Justement, au sujet des municipales, on a du mal à comprendre la stratégie de LFI. On trouve des listes citoyennes qui avalisent un candidat LFI (mais Jean-Luc Mélenchon assure qu’il n’y aura « pas de listes insoumises dans le pays »), on trouve aussi des listes de rassemblement des partis de gauche. En fait, il n’y a pas de stratégie nationale ?

Il y a une stratégie, très claire et enthousiasmante, qui a été votée par les insoumis début juillet : faire les choses différemment, de façon plus citoyenne. La déclinaison locale est beaucoup plus traditionnelle et prend des libertés avec ces textes-là. Tenant compte du résultat des européennes, les cadres de LFI doivent, sans doute, modérer leurs ambitions pour les municipales. Et puis, les municipales, ce sont encore des territoires préemptés par des forces politiques ou des personnages locaux. Il est difficile d’arriver et de remettre en question tout ça avec nos petites forces.

Quelle est la cohérence de La France insoumise ?

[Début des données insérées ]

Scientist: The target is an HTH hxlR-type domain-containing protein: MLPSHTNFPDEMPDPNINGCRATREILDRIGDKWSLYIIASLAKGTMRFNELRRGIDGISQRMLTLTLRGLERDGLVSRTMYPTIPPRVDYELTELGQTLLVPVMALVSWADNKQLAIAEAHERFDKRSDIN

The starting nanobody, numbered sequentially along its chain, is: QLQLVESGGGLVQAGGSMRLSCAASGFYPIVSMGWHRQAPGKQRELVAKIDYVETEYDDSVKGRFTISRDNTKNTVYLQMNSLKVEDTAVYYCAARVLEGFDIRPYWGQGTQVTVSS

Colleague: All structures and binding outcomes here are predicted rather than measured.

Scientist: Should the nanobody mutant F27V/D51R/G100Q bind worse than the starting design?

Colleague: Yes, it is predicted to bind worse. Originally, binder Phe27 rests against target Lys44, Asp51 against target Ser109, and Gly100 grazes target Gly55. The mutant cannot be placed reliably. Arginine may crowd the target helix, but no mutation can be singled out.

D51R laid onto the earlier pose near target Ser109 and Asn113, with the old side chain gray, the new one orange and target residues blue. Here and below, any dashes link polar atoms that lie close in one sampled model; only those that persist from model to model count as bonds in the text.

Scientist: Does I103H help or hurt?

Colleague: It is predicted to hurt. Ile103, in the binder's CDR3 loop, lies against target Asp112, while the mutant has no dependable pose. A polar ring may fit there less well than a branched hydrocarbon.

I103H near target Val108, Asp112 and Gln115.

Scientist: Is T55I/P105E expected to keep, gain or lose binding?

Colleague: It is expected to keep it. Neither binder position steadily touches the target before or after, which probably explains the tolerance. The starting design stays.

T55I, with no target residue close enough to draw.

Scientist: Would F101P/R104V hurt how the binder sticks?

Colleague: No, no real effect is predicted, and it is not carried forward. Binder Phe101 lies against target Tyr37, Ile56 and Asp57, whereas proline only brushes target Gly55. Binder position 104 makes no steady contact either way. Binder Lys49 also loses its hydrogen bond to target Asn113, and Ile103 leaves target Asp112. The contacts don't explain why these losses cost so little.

LFI ne se contente jamais du discours. Un programme n’a de sens que si on a la volonté et les moyens de le mettre en œuvre. On rêve et on réfléchit très haut, on se prépare à gouverner et, en même temps, on essaye d’avoir une action visible, efficace, immédiatement. À LFI, on essaye d’articuler les temps de la réflexion et de l’action. C’est ce mélange qui fait qu’on retrouve chez ses membres une grande diversité d’origine et de parcours, tout en étant très soudés sur ces ambitions-là.

Comment est-ce qu’on peut passer de 19,58% (25,94% si l’on y ajoute le score de Benoît Hamon) à une présidentielle, puis sombrer ainsi en deux ans seulement ? Qu’est-ce qui ne fonctionne pas ?

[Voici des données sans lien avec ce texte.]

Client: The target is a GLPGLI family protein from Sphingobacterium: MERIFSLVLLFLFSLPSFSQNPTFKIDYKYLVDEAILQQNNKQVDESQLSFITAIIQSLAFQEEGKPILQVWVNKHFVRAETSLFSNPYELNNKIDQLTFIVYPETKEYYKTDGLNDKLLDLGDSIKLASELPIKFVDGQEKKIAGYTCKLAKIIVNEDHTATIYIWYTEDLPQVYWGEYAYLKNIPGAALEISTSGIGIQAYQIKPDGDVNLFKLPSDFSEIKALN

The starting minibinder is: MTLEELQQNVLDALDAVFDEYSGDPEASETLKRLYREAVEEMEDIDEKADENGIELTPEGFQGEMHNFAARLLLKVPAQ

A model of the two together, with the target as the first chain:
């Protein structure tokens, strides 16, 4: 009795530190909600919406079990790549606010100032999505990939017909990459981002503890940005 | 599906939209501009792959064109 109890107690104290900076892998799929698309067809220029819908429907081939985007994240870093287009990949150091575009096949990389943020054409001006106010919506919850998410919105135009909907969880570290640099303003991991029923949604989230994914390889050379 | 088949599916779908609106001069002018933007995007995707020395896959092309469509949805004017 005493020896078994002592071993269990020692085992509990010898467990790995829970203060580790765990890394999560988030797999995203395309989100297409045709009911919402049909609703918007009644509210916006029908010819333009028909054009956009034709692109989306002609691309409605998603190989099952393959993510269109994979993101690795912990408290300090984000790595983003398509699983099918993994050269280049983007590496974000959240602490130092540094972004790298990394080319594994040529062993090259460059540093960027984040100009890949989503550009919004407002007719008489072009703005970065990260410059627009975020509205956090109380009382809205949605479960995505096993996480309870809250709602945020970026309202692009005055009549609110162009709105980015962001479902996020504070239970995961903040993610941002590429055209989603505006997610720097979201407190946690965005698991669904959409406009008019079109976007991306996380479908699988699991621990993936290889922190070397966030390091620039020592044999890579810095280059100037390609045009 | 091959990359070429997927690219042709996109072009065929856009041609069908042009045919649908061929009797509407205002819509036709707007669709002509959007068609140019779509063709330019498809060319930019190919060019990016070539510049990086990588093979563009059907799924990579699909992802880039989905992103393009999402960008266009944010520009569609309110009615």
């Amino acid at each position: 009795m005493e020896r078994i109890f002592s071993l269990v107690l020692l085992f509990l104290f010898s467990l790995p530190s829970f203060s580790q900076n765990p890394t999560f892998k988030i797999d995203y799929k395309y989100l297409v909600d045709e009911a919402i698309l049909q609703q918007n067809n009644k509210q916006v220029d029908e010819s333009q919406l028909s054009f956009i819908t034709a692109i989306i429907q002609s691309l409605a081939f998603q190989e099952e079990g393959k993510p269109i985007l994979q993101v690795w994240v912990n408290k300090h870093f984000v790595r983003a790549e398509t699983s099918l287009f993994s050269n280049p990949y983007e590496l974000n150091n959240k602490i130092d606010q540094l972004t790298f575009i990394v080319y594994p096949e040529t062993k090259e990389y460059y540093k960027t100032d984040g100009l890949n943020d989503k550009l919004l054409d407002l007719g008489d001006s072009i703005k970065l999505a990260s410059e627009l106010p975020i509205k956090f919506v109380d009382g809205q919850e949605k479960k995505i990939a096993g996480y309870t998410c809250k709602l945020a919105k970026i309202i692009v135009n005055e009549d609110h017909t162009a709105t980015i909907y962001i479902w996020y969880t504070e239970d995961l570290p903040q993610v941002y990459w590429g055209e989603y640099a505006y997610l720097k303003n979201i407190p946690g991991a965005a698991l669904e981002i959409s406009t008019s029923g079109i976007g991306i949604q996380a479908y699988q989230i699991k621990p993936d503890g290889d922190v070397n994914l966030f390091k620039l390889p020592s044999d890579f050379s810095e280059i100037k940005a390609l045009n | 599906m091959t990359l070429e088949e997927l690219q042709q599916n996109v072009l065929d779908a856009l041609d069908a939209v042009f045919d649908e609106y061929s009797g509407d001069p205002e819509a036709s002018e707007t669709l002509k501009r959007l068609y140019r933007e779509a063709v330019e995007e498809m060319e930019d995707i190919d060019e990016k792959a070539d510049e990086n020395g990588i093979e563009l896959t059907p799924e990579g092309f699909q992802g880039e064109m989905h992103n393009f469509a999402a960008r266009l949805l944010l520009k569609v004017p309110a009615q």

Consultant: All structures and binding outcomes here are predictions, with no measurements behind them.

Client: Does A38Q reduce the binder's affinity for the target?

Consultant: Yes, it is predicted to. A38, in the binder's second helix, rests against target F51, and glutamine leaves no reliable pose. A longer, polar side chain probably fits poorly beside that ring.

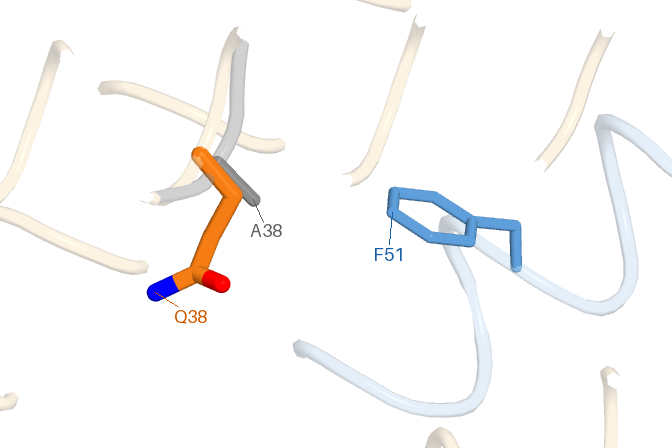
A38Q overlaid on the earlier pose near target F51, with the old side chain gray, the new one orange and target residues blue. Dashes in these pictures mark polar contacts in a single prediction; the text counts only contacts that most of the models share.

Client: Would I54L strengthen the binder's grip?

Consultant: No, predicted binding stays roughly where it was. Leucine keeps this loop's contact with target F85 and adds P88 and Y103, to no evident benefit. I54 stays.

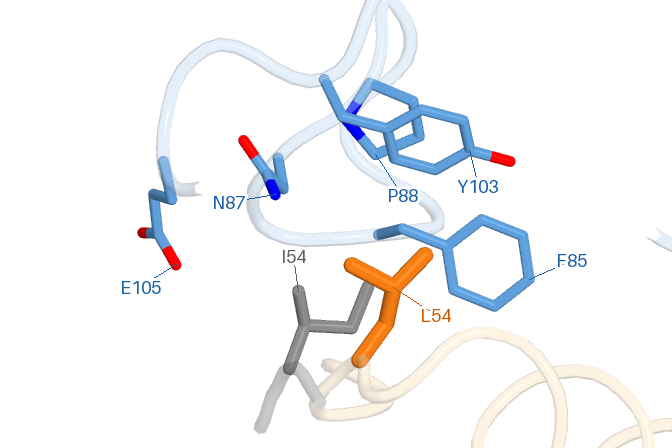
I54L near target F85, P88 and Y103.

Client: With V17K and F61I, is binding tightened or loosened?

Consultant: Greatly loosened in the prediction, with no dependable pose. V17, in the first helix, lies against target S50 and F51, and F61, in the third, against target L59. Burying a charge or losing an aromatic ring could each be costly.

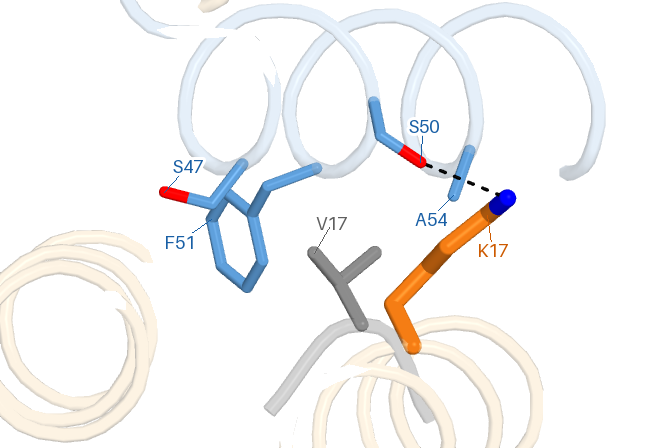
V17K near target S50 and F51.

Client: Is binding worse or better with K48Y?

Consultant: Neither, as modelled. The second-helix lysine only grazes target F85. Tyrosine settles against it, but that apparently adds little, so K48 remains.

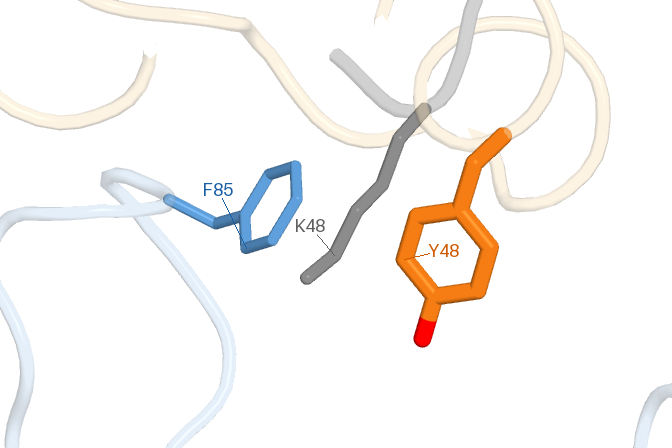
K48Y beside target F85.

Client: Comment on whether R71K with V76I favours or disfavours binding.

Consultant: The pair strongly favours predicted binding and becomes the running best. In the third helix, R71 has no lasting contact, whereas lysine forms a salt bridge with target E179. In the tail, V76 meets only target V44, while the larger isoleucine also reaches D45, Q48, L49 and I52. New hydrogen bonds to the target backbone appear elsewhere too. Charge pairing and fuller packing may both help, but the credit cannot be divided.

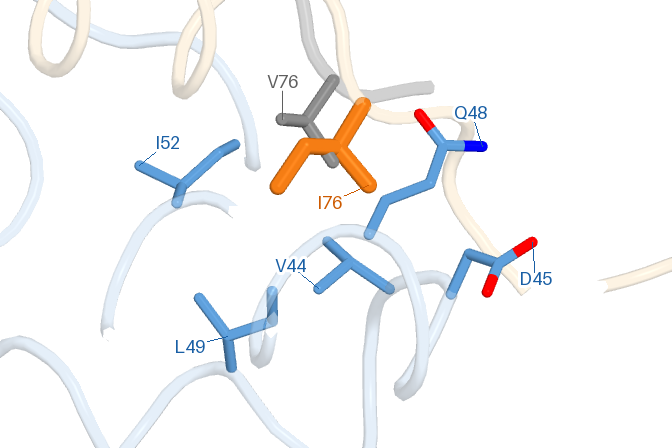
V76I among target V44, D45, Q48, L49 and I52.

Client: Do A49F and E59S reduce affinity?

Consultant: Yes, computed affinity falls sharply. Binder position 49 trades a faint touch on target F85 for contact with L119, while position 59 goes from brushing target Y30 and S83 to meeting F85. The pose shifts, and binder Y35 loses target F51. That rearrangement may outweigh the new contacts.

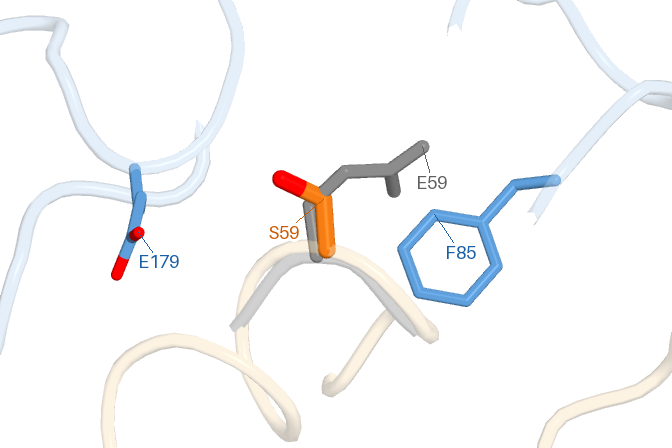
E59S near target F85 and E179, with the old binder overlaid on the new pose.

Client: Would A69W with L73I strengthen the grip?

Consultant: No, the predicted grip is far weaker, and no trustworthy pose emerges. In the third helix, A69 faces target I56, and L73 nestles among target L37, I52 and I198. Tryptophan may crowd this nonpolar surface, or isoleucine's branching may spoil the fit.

LFI est un mouvement qui génère tellement d’espoir que les frustrations et les déceptions peuvent être tout aussi grandes. Comparé à d’autres partis, on n’a pas le même rapport à la politique. À LFI, c’est presque passionnel, nos militants sont vraiment enflammés. Quant aux résultats électoraux, les 19% de 2017, c’était quand même une surprise. Bien sûr qu’à un moment on a cru que Jean-Luc Mélenchon pouvait être au deuxième tour. C’était la première fois qu’un mouvement positionné aussi à gauche sur l’échiquier politique arrivait aussi haut à une présidentielle. C’était plutôt ça l’anomalie. Il y a eu une conjonction de plusieurs choses : la personnalité et la campagne exceptionnelle de Jean-Luc Mélenchon ; la dynamique instaurée derrière lui, autour de gens comme Charlotte Girard ; pas de candidat écolo ; et puis le vote utile par rapport à Benoît Hamon. Plein de planètes étaient alignées. Aux européennes, on retombe à un étiage qui représente la gauche radicale, le cœur de cible. On a perdu la gauche plus « môle », effrayée par un certain nombre d’épisodes, un peu dégrisée à la suite de la présidentielle. On n’a pas gagné les abstentionnistes. La dynamique est un peu retombée.

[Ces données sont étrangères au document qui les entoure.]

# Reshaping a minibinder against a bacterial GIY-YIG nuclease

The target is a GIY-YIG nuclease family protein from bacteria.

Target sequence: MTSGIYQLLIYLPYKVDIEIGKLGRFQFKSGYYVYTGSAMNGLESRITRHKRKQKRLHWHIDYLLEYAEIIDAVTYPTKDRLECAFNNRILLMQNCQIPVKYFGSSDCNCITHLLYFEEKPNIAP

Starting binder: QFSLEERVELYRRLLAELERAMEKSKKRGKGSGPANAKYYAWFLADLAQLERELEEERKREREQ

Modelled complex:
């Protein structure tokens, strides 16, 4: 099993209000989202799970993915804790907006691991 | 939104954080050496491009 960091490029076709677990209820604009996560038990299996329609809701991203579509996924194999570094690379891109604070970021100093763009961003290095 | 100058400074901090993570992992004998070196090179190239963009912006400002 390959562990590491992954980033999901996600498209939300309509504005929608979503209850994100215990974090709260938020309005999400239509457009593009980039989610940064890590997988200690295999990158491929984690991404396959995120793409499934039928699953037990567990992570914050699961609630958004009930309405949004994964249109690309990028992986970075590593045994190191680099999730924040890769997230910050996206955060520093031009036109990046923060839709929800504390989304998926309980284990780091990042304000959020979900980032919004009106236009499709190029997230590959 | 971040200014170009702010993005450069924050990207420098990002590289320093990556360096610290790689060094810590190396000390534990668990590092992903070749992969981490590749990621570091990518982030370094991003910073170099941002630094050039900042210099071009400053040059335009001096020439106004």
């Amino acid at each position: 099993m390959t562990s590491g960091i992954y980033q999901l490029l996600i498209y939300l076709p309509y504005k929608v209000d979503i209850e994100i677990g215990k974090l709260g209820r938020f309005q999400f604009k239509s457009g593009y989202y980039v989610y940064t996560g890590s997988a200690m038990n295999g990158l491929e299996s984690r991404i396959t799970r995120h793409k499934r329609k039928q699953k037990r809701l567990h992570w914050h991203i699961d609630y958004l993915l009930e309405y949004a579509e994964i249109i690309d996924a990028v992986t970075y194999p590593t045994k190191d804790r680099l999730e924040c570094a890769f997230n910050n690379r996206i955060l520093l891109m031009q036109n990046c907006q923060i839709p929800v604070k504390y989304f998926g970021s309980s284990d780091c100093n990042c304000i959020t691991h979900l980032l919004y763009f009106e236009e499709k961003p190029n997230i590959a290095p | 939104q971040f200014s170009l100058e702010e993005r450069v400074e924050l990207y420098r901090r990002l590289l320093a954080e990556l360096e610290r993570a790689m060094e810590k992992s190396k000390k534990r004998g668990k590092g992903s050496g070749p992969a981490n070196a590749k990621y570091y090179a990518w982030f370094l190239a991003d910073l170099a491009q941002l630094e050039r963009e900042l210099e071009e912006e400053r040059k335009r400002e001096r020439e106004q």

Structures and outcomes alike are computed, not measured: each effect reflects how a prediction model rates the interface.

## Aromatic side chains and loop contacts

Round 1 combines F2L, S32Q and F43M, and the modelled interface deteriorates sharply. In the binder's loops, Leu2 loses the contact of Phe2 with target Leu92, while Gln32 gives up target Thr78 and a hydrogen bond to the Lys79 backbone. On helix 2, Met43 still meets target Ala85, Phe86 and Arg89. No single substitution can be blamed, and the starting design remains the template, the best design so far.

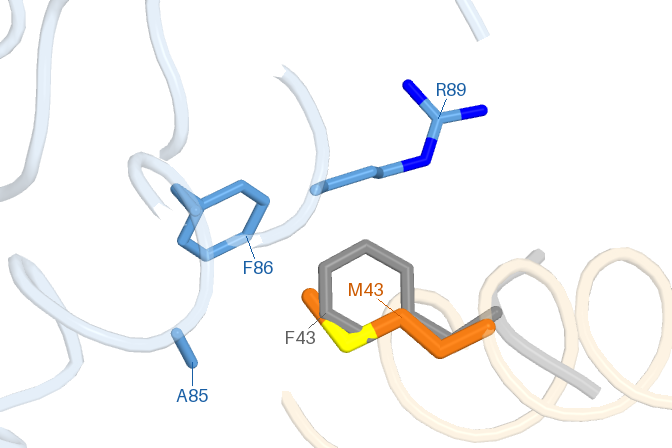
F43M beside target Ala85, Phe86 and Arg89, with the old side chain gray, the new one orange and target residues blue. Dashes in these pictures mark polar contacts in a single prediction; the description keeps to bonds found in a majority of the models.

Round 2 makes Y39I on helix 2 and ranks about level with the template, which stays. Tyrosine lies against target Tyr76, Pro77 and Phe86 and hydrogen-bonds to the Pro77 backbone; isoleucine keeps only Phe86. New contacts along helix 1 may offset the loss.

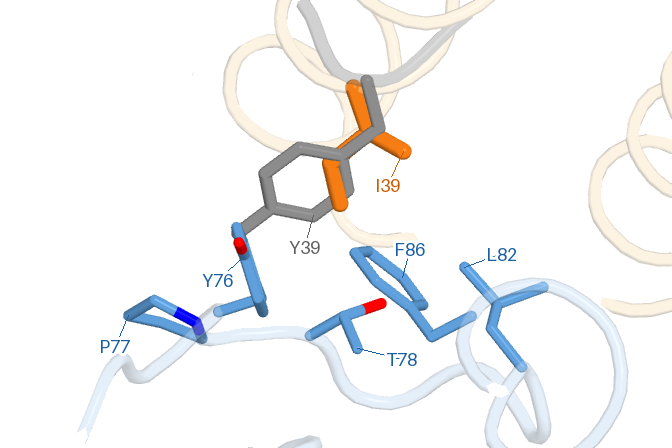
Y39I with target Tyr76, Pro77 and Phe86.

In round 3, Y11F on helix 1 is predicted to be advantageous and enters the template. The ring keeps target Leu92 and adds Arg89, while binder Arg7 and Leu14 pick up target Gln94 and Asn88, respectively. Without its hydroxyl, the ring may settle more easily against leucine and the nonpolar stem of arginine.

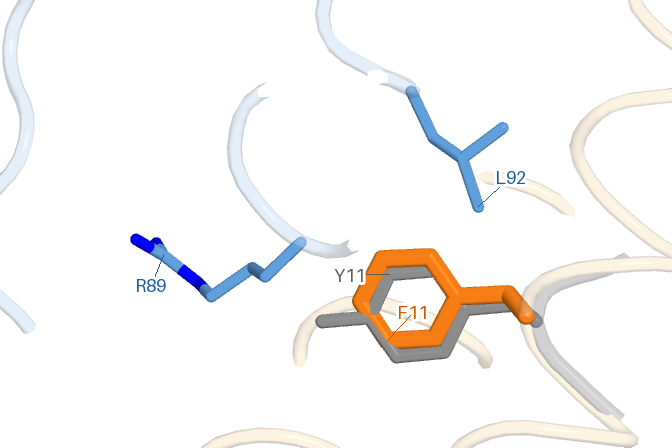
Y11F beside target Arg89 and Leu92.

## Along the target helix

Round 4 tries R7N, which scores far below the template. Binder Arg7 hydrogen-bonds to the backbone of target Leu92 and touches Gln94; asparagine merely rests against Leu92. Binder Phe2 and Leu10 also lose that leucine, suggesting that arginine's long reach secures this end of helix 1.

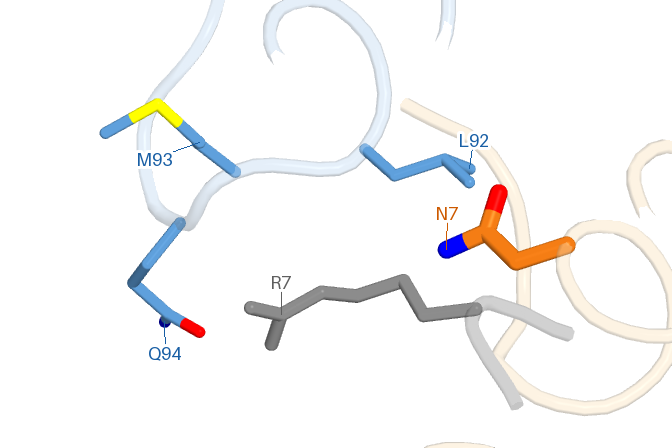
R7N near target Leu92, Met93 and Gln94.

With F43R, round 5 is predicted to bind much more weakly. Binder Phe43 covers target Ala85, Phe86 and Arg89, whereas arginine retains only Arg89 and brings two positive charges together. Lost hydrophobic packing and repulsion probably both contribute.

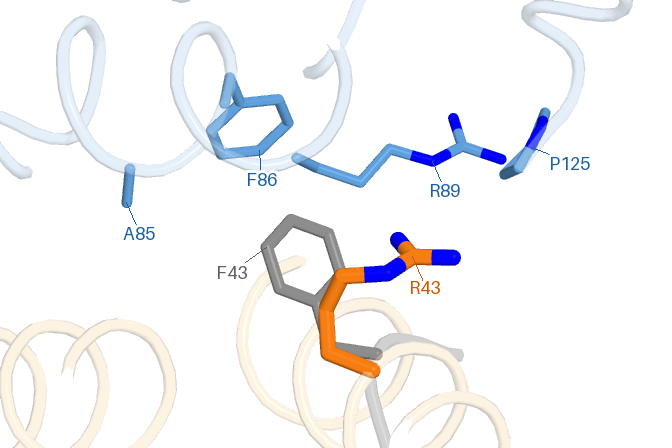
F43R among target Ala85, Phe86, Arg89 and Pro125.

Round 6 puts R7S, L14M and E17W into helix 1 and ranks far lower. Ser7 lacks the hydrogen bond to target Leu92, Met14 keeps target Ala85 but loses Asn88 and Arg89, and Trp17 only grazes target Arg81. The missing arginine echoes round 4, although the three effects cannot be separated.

Quelle est la place de Génération.s à gauche ?

Je trouve que Génération.s apporte de propositions très intéressantes. C’était très innovant de porter dans le débat public un thème comme celui du revenu universel. Génération.s fait partie de ce qu’il reste de la gauche, avec les insoumis, les communistes et une partie des Verts.